Print, exactly as given, each line of the data from the line containing "Phe9Val beside target Leu63." up to and including its last line.

----- Provided entries -----

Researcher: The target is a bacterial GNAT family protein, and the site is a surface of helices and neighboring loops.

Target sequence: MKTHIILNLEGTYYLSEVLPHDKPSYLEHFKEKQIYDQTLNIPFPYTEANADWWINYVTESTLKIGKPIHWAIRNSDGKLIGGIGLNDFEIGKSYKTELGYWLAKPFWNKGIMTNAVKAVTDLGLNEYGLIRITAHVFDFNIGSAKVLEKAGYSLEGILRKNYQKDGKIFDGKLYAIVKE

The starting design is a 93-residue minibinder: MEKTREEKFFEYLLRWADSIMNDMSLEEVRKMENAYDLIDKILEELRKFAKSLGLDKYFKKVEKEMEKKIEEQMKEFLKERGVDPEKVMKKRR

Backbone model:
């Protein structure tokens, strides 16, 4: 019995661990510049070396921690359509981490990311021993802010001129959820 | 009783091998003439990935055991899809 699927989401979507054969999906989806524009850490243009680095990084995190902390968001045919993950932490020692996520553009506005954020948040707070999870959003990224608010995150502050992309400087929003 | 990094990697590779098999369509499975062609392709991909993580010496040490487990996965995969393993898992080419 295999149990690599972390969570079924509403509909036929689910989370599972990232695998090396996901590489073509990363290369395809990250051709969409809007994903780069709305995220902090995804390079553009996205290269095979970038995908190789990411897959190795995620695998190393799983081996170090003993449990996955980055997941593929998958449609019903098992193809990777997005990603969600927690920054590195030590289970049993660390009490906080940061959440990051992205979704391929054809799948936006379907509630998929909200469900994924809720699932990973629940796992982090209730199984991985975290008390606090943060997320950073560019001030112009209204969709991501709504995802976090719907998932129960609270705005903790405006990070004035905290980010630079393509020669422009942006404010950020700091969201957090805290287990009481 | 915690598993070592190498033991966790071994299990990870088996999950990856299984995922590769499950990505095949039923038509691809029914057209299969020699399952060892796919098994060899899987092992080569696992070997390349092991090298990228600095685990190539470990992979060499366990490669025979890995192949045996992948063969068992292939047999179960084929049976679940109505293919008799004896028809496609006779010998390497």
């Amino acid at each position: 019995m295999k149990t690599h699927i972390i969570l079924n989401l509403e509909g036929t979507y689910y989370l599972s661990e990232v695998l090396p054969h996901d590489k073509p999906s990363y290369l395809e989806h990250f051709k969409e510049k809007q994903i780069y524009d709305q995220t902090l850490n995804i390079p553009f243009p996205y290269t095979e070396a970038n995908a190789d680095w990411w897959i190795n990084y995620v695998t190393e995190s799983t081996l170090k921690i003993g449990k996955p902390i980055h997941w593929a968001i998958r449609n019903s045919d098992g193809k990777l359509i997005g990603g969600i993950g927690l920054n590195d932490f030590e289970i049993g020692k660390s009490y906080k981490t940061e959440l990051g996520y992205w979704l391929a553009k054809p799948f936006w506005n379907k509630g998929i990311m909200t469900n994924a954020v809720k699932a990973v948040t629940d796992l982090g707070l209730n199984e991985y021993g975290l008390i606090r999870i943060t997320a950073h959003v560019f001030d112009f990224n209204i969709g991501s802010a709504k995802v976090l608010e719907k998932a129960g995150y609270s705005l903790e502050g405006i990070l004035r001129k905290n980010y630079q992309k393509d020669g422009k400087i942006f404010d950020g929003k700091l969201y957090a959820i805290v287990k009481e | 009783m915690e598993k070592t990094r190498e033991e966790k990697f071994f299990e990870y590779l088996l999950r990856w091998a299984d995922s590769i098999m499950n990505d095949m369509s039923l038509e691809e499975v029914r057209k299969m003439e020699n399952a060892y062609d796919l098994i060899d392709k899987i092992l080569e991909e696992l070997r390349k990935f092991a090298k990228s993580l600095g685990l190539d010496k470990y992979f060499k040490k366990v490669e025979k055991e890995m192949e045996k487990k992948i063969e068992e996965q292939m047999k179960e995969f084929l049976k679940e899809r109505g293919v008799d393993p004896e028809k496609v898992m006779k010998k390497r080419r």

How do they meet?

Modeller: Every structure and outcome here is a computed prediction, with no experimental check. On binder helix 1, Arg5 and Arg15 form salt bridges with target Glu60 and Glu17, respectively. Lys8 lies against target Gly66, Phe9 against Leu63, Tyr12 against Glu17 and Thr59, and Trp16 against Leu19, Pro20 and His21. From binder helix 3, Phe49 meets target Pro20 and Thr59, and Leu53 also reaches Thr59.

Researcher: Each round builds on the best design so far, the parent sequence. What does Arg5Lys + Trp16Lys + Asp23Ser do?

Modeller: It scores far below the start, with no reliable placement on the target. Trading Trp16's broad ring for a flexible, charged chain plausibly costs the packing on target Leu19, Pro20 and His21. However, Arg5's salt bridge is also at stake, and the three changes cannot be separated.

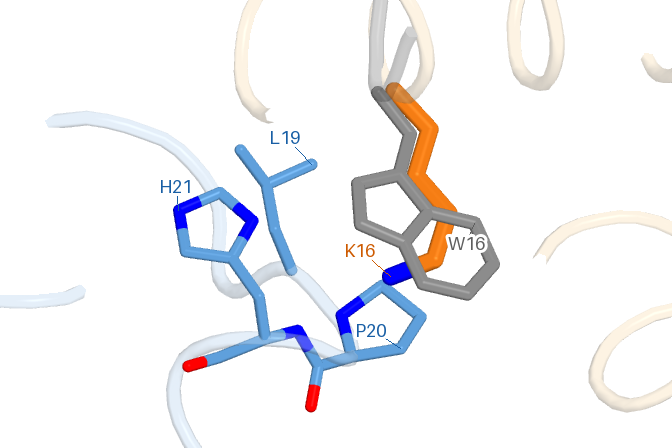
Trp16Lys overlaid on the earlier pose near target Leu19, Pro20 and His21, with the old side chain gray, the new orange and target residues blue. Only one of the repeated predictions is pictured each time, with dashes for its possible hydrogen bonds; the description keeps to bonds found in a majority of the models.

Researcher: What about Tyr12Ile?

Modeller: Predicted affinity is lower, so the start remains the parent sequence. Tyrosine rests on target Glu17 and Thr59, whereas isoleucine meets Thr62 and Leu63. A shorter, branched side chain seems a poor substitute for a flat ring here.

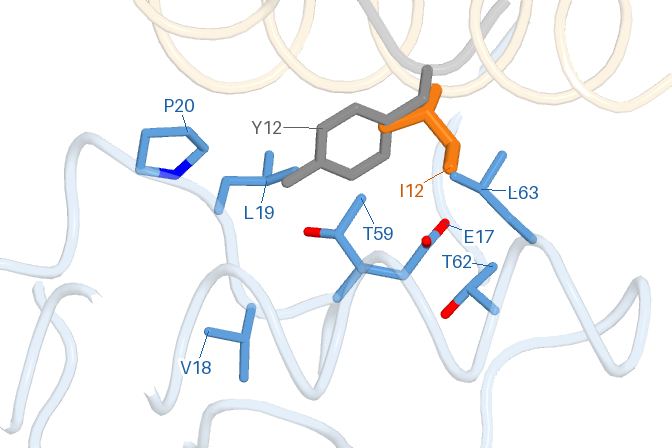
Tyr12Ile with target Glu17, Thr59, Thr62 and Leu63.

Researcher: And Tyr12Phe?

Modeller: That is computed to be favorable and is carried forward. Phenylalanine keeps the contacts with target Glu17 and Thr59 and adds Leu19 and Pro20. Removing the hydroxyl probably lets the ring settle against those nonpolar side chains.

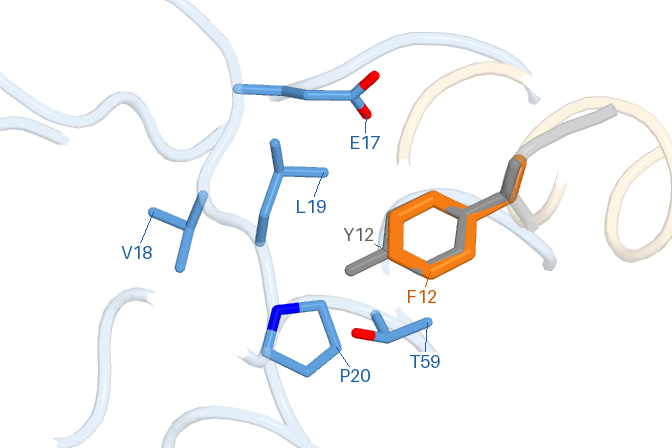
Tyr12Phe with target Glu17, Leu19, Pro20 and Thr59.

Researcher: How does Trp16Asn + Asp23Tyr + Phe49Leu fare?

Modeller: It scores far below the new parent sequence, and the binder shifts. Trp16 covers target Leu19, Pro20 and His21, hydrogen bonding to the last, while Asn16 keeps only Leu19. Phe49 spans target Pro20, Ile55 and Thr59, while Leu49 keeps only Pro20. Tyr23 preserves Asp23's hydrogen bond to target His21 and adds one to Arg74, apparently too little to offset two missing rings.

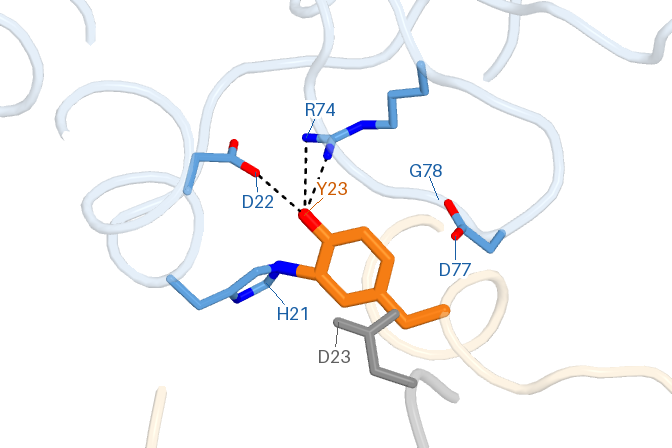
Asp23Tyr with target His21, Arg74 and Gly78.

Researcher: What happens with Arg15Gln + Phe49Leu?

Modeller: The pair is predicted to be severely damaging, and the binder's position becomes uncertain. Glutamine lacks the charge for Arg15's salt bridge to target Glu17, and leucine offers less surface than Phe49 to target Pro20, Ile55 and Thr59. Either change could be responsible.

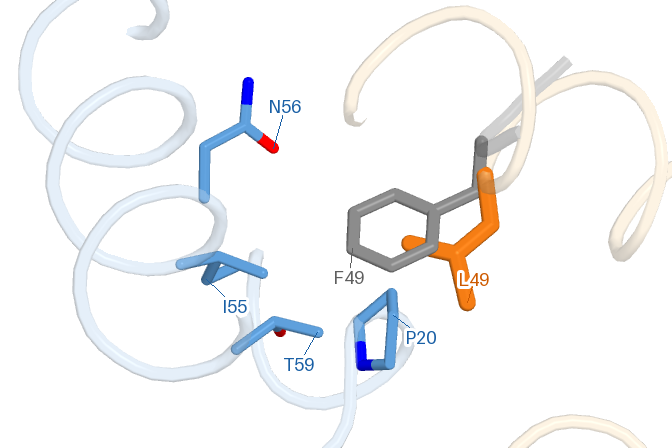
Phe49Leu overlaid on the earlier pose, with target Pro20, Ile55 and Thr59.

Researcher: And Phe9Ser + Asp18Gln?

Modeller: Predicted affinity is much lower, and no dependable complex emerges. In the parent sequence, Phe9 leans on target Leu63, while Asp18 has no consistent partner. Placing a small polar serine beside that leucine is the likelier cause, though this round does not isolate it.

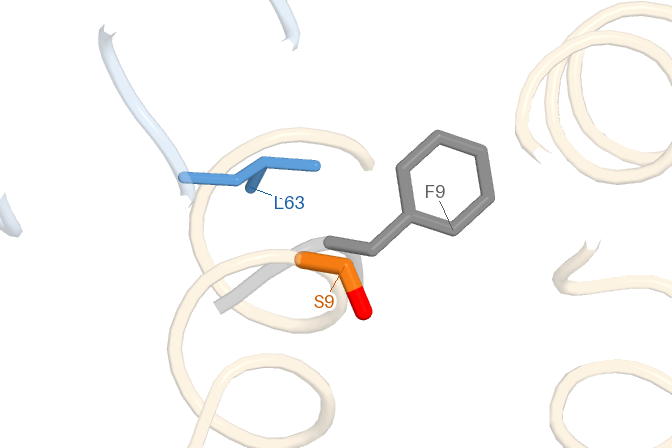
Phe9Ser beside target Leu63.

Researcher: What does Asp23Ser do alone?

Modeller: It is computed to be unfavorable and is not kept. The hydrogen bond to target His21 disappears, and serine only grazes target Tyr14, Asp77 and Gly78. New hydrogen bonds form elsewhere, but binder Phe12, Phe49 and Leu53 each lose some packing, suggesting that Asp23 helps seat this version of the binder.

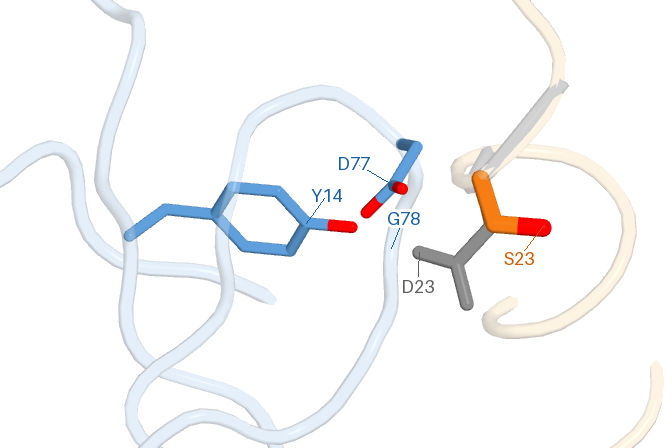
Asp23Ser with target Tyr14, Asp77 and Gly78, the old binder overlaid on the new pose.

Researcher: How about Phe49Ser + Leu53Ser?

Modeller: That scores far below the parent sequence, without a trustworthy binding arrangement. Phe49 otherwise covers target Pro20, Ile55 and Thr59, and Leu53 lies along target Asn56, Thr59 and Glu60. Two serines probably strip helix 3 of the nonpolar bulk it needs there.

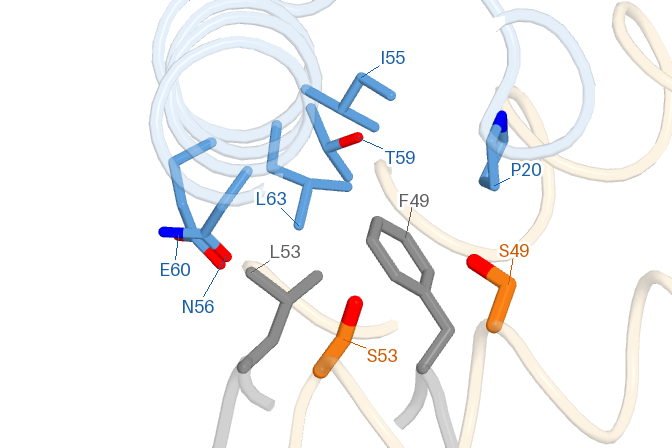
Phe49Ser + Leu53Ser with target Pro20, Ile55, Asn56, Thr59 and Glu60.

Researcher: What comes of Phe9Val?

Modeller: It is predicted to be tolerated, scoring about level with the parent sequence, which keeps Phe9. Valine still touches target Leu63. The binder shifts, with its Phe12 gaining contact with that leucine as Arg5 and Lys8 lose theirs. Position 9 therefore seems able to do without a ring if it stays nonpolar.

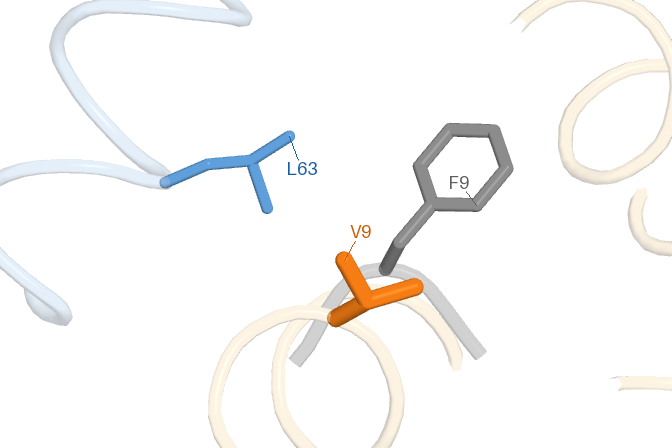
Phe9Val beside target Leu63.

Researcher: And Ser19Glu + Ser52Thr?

-----

**Written response:**
Phe9Val beside target Leu63.

Researcher: And Ser19Glu + Ser52Thr?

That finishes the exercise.